(Dataset excerpts)
┏━━

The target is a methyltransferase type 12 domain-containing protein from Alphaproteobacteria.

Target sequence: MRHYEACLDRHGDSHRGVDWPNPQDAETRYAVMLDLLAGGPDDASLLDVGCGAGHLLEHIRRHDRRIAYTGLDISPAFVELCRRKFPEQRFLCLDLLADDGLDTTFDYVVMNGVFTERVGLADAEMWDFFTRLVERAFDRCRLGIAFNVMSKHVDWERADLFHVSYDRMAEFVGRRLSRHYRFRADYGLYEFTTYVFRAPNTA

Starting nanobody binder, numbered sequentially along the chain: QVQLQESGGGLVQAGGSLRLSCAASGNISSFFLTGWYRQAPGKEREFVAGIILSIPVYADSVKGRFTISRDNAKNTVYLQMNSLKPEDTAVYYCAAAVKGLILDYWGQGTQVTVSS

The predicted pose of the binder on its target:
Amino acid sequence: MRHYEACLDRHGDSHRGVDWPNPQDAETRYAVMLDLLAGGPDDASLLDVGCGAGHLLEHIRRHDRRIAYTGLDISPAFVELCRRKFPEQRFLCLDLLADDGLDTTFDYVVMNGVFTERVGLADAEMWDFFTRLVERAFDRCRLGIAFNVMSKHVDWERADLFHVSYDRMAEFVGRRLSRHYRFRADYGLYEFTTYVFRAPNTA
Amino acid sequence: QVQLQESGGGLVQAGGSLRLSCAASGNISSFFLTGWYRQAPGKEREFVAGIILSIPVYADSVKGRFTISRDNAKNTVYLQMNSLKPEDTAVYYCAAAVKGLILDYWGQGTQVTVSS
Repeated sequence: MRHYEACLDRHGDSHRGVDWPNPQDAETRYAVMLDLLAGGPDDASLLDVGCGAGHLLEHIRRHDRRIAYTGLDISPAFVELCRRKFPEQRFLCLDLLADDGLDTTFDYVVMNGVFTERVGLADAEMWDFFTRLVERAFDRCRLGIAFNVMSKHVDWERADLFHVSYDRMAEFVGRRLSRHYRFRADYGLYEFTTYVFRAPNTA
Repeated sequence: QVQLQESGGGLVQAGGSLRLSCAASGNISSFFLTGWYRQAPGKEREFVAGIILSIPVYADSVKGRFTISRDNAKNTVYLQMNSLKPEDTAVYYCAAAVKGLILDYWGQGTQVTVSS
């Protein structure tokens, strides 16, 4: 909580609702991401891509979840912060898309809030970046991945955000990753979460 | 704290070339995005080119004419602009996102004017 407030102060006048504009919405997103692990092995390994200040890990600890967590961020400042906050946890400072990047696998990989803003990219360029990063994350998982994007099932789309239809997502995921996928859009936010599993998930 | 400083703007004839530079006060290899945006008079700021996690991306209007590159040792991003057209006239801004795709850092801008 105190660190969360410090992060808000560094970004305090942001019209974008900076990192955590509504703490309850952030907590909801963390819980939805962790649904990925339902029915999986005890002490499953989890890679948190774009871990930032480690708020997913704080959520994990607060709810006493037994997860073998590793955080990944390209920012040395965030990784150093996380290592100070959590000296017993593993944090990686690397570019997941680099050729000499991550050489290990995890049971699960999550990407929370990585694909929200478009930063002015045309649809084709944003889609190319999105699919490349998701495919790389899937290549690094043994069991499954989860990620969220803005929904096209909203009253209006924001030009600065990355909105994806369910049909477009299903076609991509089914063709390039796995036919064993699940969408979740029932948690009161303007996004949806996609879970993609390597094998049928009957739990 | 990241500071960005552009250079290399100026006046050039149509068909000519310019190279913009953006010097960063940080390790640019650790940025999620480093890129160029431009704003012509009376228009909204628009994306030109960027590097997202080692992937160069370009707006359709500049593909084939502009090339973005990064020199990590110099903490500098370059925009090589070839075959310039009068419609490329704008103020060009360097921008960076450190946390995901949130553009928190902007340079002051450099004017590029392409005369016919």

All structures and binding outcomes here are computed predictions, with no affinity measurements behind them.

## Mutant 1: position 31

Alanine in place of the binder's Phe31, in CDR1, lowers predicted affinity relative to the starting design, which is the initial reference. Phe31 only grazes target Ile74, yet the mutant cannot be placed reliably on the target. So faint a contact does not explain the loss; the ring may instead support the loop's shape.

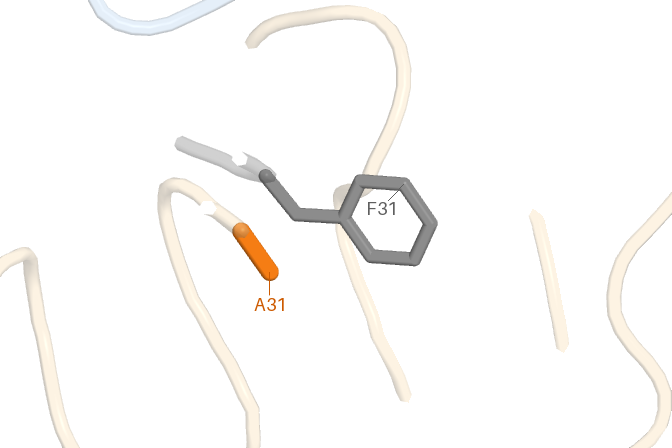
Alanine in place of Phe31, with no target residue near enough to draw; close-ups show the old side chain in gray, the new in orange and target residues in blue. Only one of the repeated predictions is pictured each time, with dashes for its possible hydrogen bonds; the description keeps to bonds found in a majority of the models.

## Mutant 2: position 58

┗━━

#### TASK REQUIREMENTS:
Take from the entries every line that has the string "position".

#### SOLUTION:
## Mutant 1: position 31
## Mutant 2: position 58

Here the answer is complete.